Control measures applied in Face TZL03 to prevent the localized stress concentration

Intervene artificially the periodic roof pressure

Protected seam exploitation in other working fields indicates that the average distance of periodic roof pressure is 35–50 m. To avoid the stress superposition of localized stress concentration and the newborn periodic roof pressure, a roof-blasting operation above the TZL03 working face is implemented. Drilling parameters of blastholes are shown in the Fig. 15b. This operation breaks the hanging roof in advance, which plays an important role to shorten the period and reduce the intensity of roof pressure.

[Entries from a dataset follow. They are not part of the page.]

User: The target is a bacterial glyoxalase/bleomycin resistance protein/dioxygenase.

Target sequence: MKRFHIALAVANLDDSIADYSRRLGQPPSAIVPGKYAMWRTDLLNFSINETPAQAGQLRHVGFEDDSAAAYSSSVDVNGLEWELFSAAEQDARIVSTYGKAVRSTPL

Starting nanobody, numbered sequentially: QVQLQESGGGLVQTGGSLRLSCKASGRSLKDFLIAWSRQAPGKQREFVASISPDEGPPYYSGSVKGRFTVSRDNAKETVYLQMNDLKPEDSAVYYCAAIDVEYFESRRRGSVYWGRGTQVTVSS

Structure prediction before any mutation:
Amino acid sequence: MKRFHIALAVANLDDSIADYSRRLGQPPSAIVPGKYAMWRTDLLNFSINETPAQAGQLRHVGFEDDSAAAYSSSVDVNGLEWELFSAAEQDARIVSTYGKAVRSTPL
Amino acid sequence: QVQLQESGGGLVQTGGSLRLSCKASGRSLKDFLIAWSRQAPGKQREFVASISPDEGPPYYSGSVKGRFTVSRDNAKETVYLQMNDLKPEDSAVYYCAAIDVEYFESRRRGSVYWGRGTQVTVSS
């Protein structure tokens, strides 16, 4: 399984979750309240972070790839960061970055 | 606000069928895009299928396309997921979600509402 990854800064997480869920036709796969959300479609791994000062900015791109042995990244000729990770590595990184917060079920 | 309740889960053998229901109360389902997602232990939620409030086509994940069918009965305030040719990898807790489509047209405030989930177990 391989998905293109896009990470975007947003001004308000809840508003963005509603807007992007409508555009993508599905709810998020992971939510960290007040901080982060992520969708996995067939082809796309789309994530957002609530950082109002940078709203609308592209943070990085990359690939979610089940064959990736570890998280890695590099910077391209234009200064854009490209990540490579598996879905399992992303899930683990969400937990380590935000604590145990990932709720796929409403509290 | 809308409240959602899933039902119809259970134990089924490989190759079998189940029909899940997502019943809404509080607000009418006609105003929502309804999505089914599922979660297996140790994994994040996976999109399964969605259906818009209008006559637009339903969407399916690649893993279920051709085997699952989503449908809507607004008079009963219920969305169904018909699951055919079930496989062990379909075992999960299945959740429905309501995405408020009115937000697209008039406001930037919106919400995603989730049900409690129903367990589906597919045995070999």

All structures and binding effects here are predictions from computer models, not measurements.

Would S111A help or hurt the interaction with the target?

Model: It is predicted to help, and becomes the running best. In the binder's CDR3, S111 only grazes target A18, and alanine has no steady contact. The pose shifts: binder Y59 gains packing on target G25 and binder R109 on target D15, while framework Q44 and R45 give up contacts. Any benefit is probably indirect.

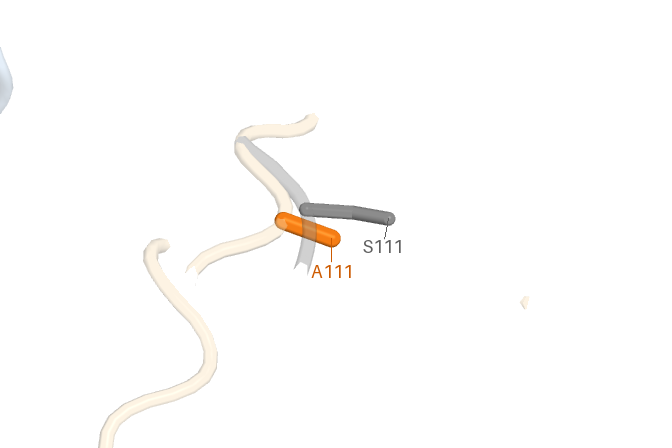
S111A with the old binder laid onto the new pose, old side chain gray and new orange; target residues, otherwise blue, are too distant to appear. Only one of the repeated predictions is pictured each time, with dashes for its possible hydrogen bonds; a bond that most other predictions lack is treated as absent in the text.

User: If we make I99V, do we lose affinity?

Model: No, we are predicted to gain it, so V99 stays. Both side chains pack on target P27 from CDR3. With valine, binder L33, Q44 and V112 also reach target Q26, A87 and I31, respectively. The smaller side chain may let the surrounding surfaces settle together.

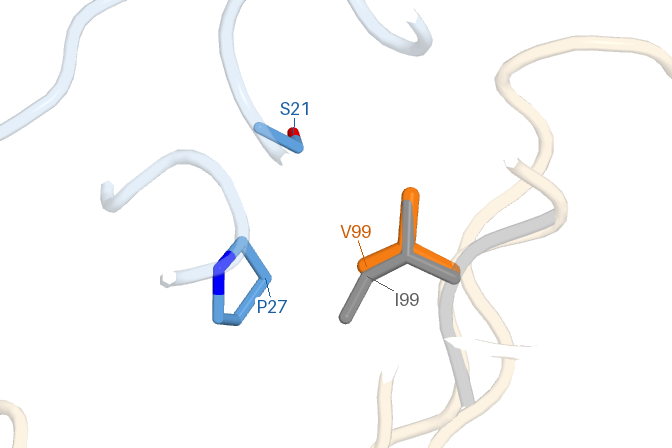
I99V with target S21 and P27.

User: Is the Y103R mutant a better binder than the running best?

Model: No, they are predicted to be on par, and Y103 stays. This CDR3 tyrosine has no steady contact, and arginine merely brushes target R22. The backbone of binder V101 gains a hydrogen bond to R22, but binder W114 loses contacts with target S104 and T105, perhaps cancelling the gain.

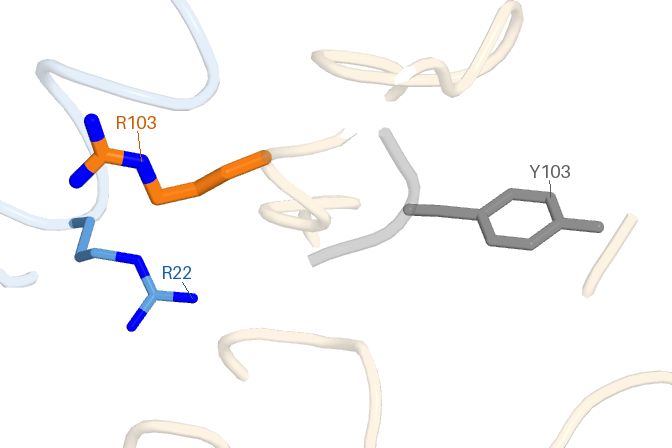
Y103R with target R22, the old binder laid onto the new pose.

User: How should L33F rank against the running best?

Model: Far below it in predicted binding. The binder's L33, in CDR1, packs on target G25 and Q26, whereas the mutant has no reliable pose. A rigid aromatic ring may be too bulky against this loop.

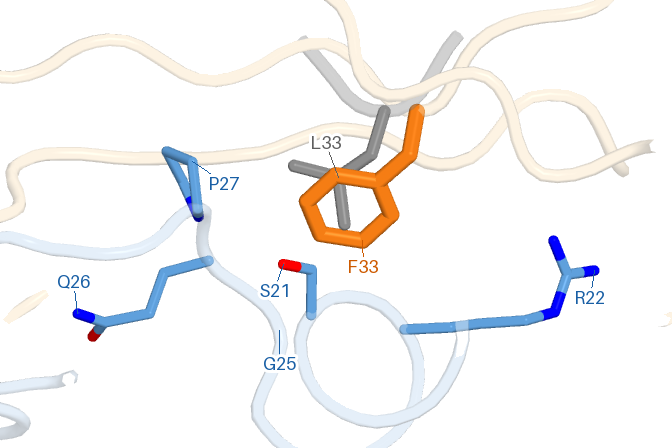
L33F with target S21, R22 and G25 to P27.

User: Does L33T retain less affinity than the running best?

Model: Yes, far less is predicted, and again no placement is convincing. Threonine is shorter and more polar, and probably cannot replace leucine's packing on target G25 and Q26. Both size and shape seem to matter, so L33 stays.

Implement the roof-blasting operation in the roadways

High lateral stress in the two stress increase zones generates a squeezing action on the interlayer rock mass in stress release zone. To weaken this stress effect, a roof-blasting operation is implemented in three roadways to break the integrality of rock interlayer (see Fig. 15c). In front of the TZL03 working face, blasting scheme is repeated every 15 m in mining direction. After the artificial intervention, plastic failure extent of the interlayer rock mass will increase, whereas the stress concentration degree in the lower part of rock interlayer will decrease.

Conclusions

In the deep multi-seam mining structure, protected coal seam in the stress release zone cannot always be safely extracted. Based on the above discussion and investigation, the following points can be concluded:

1. 1.

   After the exploitation in protective seam, the vertical stress decreases significantly in the stress release zone of rock interlayer. However, the lateral stress increases with the overburden depth and concentrates on its lower part. A lower rock stratum corresponds to a greater stress concentration degree. This stress behavior increases the elastic strain energy of unbroken interlayer rock mass. Hydraulic supports under the middle rock interlayer are most likely to be destroyed.

2. 2.

   The failure behavior of rock interlayer occurs in its upper and lower parts. It breaks the integrity of interlayer rock mass. The more serious rock failures occur closer to the goaf centerline of protective seam. Different plastic failure behaviors occur in different rock strata. The failure range and extent depend on the rock strength, the direction and magnitude of reconstructed major stress. Lateral bending moment is the primary inducing factor of interlayer rock failure behavior; the vertical strain increment of infinitesimal rock element is its precondition.

3. 3.

   The mining-induced localized stress concentration in the stress release zone of rock interlayer results from the interaction of lateral stress reconstruction and interlayer rock failure. This interaction continues until an equilibrium state of stress and strain is achieved. The lateral stress reconstruction provides the mechanical requirements for the interlayer rock failure; the plastic failure behavior further promotes the localized stress concentration in stress release zone.

4. 4.

   It must be noted that prevention measures for the localized stress concentration in rock interlayer are being applied in the coal extraction process of Face TZL03. Relevant control effects will be timely checked and continuously studied in future researches. The findings of this study were obtained based on the specific geologic and mining conditions in Jining deep mine; similar studies will be performed in other coal mines to promote a more systematic exploration of this stress concentration behavior in the deep multi-seam mining structure.